Saved entries:
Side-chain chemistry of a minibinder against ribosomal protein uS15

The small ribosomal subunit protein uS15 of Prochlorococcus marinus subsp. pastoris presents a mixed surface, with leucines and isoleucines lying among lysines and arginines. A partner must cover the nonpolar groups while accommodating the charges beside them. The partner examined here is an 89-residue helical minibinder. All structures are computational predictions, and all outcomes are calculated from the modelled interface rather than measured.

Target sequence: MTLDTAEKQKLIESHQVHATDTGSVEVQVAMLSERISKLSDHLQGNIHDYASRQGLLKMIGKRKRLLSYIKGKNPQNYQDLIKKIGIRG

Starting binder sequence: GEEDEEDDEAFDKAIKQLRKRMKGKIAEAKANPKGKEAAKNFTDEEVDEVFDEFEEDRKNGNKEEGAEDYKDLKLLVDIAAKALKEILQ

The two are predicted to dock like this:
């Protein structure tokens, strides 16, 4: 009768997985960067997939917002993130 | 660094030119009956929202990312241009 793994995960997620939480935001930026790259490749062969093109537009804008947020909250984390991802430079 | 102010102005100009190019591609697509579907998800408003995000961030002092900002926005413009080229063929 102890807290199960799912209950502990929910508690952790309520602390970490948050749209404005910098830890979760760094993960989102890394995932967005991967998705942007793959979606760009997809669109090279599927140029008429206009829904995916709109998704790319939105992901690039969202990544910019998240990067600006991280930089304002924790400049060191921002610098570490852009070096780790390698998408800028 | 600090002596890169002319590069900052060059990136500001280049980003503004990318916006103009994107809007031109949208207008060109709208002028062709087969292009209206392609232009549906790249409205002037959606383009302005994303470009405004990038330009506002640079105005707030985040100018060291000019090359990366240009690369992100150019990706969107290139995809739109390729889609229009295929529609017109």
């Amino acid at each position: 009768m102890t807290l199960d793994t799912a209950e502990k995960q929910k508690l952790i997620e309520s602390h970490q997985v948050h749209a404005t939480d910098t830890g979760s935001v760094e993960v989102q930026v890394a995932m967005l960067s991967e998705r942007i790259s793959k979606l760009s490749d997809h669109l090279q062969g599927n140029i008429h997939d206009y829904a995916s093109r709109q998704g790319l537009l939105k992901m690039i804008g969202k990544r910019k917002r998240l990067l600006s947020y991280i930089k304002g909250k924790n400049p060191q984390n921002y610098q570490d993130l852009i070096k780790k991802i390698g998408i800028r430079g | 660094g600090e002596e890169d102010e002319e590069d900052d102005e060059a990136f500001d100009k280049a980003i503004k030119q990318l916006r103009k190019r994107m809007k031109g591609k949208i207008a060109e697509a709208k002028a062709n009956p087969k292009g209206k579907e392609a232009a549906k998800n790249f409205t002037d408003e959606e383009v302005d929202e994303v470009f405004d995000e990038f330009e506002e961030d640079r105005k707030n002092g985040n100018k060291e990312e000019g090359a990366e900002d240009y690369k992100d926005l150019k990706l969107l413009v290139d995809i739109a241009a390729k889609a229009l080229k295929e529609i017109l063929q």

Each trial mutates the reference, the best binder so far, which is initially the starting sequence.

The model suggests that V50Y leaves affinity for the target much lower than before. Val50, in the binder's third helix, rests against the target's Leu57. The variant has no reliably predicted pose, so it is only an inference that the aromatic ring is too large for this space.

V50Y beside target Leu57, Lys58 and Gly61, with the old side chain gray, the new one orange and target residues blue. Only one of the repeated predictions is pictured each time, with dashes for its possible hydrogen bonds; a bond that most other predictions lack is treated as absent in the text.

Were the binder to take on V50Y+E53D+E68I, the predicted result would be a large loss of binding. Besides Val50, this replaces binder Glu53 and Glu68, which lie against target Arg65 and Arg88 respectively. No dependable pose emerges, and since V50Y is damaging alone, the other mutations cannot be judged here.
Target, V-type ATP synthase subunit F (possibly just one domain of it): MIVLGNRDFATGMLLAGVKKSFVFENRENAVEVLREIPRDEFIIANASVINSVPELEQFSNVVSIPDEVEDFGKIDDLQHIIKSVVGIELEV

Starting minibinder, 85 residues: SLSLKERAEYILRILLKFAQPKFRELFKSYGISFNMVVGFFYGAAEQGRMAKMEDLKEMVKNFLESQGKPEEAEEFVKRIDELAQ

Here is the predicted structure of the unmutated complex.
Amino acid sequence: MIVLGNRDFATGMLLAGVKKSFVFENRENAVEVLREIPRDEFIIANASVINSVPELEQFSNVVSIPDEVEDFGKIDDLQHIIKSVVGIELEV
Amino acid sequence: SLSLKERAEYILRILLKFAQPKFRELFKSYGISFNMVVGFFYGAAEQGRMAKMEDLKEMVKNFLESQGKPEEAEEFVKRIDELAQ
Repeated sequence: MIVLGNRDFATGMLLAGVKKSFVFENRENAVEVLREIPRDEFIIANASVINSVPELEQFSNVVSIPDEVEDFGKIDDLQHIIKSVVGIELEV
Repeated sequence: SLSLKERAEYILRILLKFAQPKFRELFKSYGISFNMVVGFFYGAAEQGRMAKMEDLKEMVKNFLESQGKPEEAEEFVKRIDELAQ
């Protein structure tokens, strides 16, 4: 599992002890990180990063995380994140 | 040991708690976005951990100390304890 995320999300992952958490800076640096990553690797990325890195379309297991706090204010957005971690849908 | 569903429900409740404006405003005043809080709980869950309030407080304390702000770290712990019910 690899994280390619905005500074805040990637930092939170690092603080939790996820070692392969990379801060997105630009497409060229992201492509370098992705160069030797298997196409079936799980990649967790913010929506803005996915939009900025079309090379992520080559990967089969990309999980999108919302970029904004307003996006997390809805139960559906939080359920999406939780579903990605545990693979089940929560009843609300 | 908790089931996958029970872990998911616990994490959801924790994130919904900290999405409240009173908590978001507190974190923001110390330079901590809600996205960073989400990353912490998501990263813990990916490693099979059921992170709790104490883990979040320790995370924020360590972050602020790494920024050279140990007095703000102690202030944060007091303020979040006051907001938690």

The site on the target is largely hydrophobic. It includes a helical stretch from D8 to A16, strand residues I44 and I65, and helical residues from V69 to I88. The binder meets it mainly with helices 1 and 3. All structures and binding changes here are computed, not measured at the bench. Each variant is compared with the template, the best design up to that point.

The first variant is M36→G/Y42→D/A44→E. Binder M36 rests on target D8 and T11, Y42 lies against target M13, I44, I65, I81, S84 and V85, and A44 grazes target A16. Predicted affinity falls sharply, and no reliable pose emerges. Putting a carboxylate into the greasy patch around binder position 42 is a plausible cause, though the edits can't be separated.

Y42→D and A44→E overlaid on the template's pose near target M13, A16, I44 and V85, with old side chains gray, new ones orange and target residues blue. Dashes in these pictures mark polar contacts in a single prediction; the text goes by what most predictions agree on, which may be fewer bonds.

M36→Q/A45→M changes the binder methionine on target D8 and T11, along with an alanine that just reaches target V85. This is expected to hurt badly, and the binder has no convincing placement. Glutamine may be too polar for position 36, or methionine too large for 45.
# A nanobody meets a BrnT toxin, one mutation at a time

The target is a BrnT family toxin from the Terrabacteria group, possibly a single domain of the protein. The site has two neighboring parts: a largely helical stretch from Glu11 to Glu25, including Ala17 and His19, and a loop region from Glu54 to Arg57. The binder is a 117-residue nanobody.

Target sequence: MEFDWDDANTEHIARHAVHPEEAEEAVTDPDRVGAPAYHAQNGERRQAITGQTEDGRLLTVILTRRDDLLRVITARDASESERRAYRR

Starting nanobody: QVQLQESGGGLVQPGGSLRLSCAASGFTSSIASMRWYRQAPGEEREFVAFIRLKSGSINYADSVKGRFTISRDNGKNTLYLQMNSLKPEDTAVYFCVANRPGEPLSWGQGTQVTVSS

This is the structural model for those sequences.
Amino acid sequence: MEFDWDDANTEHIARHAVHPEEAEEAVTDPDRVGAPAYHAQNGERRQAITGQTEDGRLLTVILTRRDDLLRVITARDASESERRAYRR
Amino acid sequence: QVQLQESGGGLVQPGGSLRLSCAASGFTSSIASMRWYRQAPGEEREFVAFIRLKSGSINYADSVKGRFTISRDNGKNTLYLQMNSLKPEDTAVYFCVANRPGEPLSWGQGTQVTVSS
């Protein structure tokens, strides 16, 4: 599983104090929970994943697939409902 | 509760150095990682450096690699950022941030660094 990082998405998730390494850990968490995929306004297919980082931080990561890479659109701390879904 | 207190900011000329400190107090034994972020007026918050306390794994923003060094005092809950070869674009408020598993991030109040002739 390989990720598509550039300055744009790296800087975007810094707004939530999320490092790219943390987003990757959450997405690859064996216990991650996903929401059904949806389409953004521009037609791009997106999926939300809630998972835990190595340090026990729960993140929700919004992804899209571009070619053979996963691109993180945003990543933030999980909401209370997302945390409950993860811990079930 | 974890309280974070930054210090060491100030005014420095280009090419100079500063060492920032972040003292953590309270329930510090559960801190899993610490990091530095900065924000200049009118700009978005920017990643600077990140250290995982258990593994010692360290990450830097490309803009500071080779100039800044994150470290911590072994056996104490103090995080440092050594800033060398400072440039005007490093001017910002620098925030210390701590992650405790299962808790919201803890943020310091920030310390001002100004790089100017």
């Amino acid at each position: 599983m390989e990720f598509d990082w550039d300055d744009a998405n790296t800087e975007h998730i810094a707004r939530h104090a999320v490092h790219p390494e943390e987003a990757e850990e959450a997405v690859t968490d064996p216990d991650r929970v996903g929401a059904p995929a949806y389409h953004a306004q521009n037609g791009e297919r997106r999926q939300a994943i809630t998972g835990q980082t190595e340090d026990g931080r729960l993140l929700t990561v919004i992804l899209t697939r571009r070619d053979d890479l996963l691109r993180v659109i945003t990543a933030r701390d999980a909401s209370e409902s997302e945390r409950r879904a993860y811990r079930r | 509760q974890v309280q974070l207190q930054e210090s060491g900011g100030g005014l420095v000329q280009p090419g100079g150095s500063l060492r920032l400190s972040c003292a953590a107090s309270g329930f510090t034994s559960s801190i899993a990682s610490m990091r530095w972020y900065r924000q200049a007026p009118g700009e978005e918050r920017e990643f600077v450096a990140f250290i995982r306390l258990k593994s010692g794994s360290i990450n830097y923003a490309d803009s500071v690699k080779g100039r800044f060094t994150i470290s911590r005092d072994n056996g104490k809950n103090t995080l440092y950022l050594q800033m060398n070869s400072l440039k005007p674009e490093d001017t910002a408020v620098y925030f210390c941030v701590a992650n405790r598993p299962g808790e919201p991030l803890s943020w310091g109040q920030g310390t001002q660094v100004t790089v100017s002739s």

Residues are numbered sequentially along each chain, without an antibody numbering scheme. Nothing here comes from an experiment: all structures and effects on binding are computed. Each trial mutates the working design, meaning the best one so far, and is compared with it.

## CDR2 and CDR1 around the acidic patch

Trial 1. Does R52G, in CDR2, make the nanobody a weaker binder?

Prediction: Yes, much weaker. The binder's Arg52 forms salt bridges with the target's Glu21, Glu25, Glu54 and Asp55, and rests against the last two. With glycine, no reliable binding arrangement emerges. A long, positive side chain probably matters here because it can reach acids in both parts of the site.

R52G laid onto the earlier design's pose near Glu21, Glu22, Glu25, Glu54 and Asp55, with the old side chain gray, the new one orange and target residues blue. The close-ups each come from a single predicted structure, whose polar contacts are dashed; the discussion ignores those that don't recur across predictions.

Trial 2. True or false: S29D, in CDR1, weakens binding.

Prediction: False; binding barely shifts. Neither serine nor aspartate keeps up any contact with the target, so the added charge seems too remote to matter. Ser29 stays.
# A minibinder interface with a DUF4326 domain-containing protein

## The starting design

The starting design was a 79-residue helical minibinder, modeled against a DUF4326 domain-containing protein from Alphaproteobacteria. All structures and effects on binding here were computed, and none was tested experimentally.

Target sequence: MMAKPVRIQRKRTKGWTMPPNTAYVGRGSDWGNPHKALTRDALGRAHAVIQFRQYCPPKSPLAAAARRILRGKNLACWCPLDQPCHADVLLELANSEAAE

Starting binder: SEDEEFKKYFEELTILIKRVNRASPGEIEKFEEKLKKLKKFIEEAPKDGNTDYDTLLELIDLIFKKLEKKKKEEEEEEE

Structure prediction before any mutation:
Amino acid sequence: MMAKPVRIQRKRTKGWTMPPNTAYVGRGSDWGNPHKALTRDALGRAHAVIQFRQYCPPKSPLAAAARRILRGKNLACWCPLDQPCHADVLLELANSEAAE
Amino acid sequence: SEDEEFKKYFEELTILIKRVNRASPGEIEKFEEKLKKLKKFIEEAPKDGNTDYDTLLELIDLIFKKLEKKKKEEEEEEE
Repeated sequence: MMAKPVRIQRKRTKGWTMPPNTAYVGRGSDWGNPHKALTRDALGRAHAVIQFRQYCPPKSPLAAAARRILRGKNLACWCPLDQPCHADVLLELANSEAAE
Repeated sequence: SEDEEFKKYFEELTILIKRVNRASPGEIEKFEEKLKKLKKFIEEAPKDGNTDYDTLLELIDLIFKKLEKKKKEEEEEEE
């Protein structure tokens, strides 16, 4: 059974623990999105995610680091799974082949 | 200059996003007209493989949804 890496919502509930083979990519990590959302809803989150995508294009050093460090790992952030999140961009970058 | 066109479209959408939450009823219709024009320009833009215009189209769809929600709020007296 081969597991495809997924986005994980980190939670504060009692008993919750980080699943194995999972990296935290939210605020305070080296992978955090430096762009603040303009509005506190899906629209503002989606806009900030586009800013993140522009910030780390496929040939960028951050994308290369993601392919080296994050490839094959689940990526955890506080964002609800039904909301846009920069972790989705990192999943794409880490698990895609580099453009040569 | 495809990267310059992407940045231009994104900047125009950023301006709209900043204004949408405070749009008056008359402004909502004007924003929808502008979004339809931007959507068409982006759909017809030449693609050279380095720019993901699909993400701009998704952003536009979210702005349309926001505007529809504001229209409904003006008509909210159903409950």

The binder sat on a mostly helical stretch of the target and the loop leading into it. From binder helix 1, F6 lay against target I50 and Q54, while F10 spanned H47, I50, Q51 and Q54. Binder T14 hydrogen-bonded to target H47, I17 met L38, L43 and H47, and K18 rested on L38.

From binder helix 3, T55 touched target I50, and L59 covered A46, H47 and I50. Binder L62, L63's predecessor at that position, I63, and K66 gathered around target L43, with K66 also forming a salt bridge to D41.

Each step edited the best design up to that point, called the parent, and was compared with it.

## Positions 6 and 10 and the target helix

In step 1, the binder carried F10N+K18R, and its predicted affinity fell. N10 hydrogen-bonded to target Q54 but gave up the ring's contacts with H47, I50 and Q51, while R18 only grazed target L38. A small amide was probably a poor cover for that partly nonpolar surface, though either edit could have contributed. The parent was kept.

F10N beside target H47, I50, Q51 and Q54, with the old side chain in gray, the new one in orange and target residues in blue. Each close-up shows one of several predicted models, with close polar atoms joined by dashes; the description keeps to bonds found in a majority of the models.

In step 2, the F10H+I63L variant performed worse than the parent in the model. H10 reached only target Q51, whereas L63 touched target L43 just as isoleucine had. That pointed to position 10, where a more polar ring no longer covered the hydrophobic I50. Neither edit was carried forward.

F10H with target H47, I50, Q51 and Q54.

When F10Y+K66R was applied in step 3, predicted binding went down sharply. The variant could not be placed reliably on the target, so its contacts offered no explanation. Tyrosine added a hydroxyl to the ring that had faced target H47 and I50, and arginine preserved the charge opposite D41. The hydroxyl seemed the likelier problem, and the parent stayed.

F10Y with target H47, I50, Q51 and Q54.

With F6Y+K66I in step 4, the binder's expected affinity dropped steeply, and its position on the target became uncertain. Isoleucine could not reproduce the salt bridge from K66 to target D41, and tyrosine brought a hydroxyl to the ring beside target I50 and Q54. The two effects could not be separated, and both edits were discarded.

### PROBLEM TO SOLVE
Lines to set down from above: the line with "Target, V-type ATP", the line with "Here is the", and every line between, each exactly as written.

### SOLUTION FOR THIS EXERCISE
Target, V-type ATP synthase subunit F (possibly just one domain of it): MIVLGNRDFATGMLLAGVKKSFVFENRENAVEVLREIPRDEFIIANASVINSVPELEQFSNVVSIPDEVEDFGKIDDLQHIIKSVVGIELEV

Starting minibinder, 85 residues: SLSLKERAEYILRILLKFAQPKFRELFKSYGISFNMVVGFFYGAAEQGRMAKMEDLKEMVKNFLESQGKPEEAEEFVKRIDELAQ

Here is the predicted structure of the unmutated complex.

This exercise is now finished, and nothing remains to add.